两类广义粗糙集的拟阵结构

Two types of matroidal structure of generalized rough sets

基于邻域粗糙集模型和覆盖粗糙集模型,分别构造了两类拟阵结构,即邻域上近似数诱导的拟阵和覆盖上近似数诱导的拟阵。一方面,通过广义粗糙集定义了两类上近似数,并证明了它们满足拟阵理论中的秩公理,从而由秩函数的观点出发得到了两类拟阵;另一方面,利用粗糙集方法研究了这两类拟阵的独立集、极小圈、闭包、闭集等的表达形式,说明了粗糙集中的上近似算子与拟阵中的闭包算子的关系,进一步通过探讨覆盖和拟阵的关系,得到了覆盖中的元素及其任意并是由覆盖上近似数诱导的拟阵的闭集。
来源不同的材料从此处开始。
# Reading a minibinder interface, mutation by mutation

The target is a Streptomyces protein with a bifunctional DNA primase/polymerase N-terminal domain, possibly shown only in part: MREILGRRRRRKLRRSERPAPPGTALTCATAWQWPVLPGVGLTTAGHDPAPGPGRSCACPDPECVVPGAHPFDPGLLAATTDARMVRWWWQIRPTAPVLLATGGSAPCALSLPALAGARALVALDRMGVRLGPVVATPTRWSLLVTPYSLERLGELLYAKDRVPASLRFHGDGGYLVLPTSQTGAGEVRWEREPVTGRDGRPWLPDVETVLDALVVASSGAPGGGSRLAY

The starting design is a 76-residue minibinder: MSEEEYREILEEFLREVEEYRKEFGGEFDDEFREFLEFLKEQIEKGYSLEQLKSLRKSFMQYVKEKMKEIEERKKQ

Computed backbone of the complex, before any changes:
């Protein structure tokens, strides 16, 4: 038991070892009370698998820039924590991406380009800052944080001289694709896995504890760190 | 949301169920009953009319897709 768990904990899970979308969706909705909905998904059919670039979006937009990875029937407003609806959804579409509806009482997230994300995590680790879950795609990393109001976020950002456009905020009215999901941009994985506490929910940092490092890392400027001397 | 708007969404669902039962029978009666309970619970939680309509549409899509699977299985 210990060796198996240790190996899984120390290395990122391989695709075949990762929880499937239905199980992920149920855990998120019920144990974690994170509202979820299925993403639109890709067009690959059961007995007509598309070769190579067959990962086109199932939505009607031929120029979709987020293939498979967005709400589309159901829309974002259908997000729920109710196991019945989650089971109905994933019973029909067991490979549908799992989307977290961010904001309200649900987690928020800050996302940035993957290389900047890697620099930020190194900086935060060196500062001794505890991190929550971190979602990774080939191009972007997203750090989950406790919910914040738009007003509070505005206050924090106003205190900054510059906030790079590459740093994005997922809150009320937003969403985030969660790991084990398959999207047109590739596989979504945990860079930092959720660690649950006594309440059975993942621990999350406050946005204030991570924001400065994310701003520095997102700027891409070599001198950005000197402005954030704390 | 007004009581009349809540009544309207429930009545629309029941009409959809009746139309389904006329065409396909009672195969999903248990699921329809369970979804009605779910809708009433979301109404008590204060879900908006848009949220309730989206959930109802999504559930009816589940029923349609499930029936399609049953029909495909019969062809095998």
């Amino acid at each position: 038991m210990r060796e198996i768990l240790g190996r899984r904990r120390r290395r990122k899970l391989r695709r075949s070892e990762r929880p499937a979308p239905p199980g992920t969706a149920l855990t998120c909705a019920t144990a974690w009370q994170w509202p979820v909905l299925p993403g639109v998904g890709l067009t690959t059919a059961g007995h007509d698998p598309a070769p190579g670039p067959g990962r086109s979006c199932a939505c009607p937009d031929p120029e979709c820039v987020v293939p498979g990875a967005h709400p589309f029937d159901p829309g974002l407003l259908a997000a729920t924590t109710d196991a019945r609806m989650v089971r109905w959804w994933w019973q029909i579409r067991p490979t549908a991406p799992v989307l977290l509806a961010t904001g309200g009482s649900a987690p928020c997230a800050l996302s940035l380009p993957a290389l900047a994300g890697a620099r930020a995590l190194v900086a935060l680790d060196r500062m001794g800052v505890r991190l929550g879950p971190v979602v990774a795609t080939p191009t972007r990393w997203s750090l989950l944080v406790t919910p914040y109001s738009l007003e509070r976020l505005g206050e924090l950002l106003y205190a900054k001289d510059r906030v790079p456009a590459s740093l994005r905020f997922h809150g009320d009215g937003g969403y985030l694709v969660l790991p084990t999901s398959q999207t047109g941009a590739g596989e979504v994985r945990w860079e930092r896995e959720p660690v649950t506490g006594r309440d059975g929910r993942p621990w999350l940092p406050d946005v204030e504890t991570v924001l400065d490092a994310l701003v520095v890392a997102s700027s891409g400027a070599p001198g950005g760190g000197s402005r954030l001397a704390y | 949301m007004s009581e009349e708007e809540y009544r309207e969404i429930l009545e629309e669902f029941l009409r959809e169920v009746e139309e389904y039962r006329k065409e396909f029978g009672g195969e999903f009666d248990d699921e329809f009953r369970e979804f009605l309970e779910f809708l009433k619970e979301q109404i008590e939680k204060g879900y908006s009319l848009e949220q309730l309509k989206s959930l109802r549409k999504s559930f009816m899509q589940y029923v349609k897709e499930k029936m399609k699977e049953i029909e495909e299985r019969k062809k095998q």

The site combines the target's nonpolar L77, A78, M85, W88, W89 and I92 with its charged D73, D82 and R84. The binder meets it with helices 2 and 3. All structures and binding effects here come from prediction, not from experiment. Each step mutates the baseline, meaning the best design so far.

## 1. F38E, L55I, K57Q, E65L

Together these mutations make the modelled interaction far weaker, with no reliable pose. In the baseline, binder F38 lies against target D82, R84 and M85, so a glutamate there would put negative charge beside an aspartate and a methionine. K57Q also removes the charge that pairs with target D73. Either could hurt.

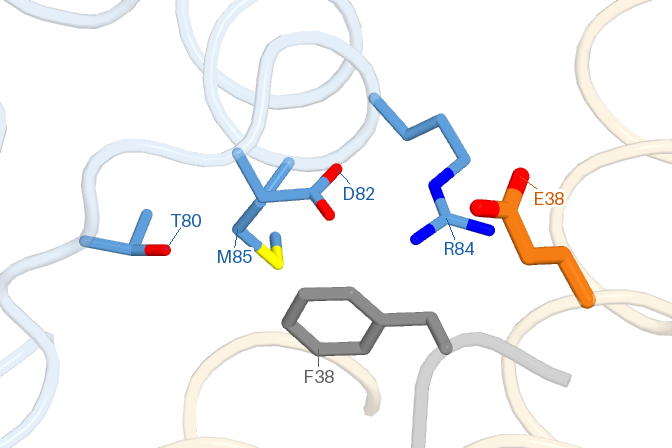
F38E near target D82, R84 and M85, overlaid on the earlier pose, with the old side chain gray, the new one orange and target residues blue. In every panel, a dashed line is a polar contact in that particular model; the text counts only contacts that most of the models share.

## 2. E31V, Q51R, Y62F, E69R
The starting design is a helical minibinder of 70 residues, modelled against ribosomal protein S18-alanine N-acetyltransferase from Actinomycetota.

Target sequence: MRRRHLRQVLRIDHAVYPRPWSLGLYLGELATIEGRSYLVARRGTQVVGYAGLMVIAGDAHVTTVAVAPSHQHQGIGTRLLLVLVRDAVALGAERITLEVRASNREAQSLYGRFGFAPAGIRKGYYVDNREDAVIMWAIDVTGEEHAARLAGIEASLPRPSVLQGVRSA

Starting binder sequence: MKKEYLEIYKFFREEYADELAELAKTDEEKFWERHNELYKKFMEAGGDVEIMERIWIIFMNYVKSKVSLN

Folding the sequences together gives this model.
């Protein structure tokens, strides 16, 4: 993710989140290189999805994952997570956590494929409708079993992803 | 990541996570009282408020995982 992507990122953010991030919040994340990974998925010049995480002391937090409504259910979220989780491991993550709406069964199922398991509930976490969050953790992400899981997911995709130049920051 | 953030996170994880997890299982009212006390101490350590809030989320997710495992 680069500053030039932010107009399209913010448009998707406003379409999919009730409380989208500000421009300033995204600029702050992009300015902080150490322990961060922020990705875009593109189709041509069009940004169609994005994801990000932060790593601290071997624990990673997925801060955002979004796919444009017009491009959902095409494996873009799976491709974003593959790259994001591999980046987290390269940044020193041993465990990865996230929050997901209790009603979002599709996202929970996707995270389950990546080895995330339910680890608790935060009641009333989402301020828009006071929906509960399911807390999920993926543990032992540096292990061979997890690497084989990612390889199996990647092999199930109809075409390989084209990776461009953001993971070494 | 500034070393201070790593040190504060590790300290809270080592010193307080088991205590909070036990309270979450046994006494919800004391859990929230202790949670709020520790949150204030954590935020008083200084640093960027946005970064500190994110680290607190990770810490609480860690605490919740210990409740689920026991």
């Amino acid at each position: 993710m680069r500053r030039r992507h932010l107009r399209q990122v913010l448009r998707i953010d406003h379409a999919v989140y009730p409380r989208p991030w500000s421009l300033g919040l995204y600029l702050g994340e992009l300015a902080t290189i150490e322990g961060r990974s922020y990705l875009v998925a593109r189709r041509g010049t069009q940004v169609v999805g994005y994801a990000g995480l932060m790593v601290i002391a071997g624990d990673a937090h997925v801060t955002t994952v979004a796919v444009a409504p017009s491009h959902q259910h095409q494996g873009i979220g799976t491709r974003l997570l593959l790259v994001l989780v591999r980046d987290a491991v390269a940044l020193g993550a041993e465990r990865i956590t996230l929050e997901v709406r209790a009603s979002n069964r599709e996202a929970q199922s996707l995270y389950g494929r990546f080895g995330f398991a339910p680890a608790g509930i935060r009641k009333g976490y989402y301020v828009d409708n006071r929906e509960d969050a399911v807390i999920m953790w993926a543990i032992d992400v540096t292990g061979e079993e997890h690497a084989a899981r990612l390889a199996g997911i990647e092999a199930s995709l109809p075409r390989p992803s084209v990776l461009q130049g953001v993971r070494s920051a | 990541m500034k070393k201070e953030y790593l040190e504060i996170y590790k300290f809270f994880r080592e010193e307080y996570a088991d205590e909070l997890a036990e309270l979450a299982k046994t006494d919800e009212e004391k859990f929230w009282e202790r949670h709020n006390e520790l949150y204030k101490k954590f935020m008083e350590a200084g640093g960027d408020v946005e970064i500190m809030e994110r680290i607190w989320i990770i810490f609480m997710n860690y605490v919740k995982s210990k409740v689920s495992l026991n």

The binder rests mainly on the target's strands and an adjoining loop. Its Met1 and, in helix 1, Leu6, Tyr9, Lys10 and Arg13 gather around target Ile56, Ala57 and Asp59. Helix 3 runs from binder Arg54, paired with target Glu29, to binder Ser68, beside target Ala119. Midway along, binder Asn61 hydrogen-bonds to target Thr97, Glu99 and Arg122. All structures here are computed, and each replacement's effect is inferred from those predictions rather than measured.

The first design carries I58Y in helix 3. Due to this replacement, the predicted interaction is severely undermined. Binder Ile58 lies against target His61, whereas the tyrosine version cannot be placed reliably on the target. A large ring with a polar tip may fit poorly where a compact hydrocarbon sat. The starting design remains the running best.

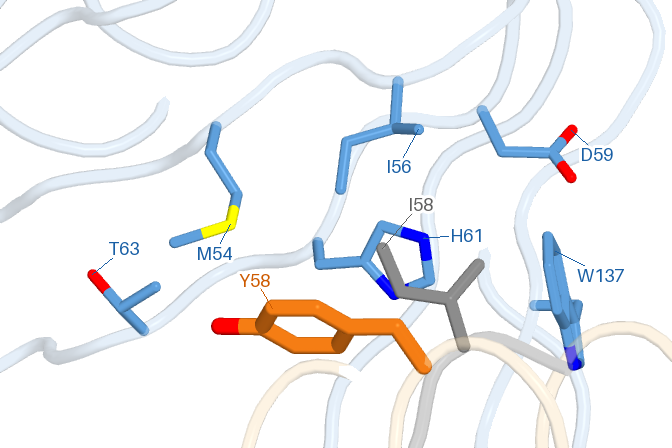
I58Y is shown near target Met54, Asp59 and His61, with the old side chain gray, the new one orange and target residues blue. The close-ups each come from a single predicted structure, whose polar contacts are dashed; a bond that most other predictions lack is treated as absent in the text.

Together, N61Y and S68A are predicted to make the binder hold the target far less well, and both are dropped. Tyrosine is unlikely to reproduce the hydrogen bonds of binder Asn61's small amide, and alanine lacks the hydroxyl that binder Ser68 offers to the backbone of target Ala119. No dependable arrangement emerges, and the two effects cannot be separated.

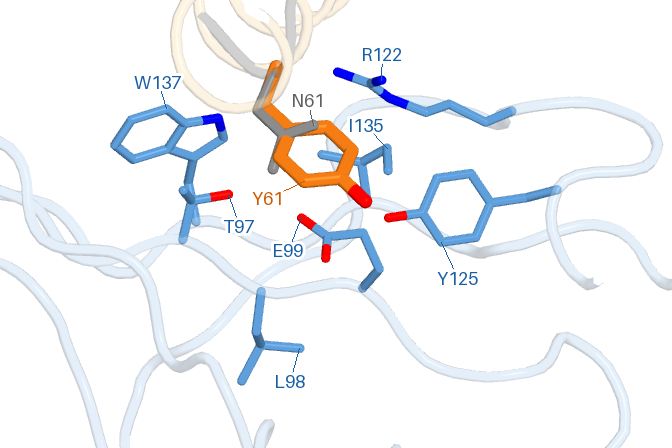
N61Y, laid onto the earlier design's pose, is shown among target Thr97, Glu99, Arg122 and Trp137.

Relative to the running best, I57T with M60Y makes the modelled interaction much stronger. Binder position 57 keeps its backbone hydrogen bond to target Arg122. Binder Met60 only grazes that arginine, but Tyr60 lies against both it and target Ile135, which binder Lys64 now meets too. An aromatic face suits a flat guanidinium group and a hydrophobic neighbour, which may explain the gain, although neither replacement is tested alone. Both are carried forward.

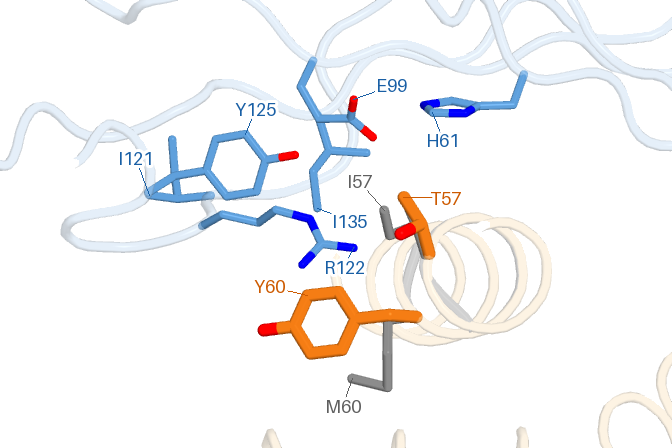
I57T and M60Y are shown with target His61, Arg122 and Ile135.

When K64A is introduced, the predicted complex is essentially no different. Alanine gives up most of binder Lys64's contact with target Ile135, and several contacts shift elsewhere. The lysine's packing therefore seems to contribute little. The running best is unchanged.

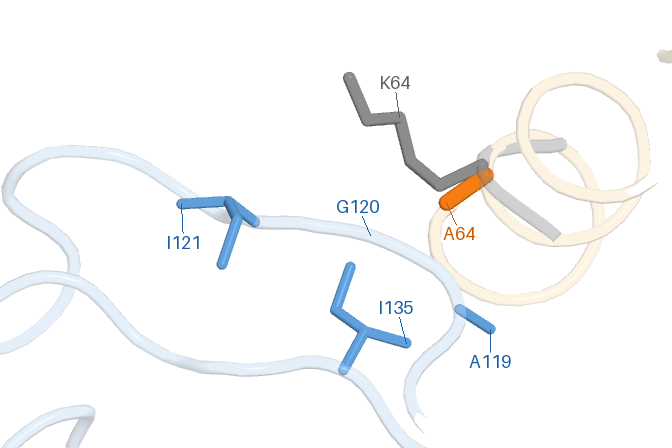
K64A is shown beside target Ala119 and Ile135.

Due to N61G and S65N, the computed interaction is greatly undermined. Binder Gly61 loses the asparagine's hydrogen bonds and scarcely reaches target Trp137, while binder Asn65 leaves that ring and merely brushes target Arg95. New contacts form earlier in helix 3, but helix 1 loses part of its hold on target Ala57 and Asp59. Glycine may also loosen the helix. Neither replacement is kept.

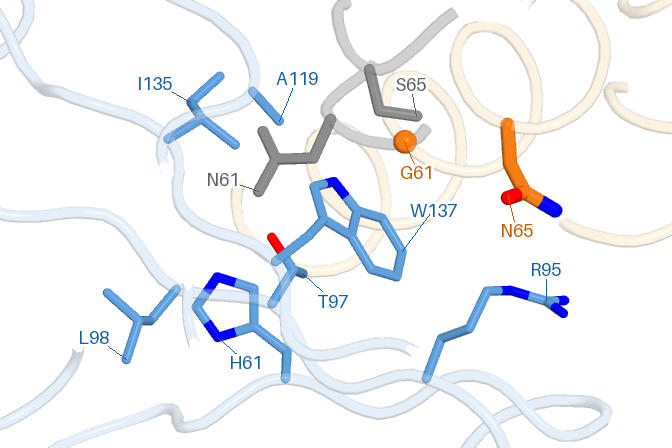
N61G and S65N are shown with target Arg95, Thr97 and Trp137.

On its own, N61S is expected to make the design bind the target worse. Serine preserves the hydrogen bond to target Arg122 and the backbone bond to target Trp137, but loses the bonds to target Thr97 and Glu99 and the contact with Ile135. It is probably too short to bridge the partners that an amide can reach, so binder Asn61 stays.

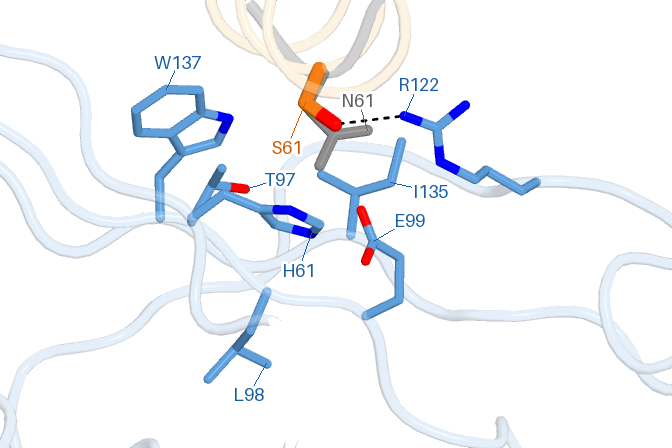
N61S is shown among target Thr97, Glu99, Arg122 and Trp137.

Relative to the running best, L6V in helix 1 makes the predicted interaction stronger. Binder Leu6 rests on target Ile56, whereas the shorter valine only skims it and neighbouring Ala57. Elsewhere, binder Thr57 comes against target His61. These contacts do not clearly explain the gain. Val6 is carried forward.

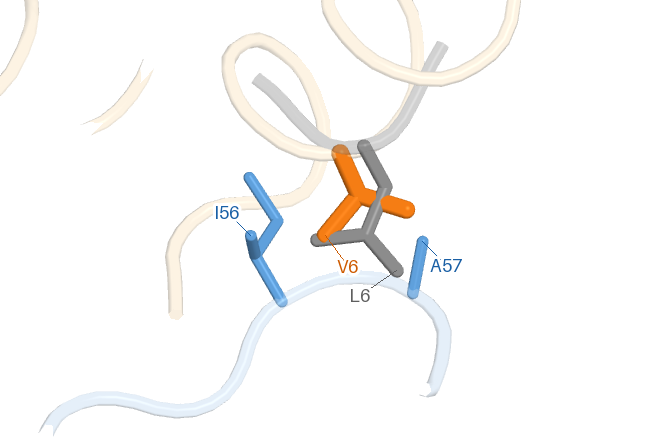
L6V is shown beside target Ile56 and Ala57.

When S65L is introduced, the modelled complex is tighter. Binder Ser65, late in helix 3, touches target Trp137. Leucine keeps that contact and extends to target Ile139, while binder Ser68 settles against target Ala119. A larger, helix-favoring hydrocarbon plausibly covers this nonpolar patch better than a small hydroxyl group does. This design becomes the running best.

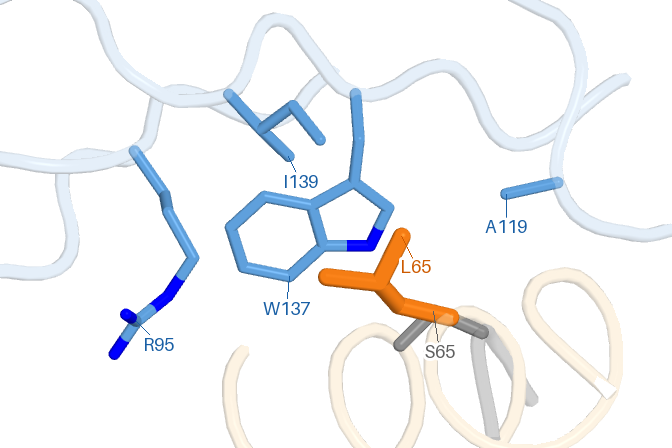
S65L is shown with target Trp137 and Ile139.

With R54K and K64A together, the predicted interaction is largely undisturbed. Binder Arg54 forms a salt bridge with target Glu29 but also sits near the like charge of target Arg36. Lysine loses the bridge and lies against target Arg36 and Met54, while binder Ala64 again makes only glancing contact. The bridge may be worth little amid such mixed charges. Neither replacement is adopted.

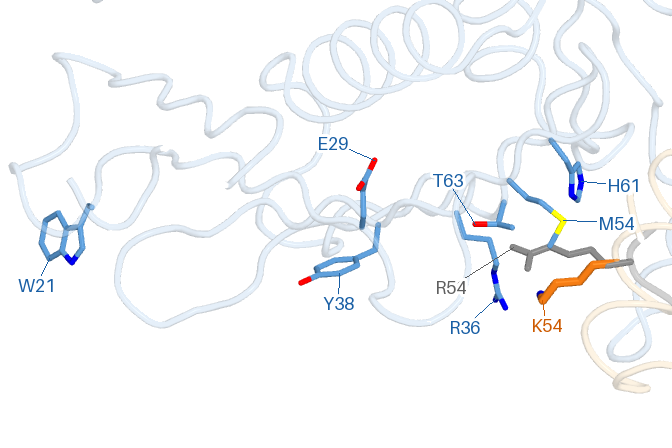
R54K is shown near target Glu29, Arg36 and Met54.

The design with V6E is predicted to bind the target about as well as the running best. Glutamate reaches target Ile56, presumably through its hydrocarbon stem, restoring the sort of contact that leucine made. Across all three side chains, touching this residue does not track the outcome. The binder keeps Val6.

Based on neighborhood-based rough set model and covering-based rough set model,two matroidal structures which were matroid induced by neighborhood upper approximation number and matroid induced by covering upper approximation number were constructed. On one hand,two types of upper approximation number were defined through generalized rough set,and they were proven to satisfy rank function axiom in matroid theory,thus two types of matroids were obtained from the viewpoint of the rank function. On the other hand,some properties,such as independent sets,circuits,closures,closed sets,were proposed through rough set approach. Moreover,the concentions between upper approximation operators and closure operators were investigated. Futhuremore,the relationship between the covering and the matroid was studied. Result shows that elements and any union of them in covering are the closed sets of matroid induced by covering upper approximation number.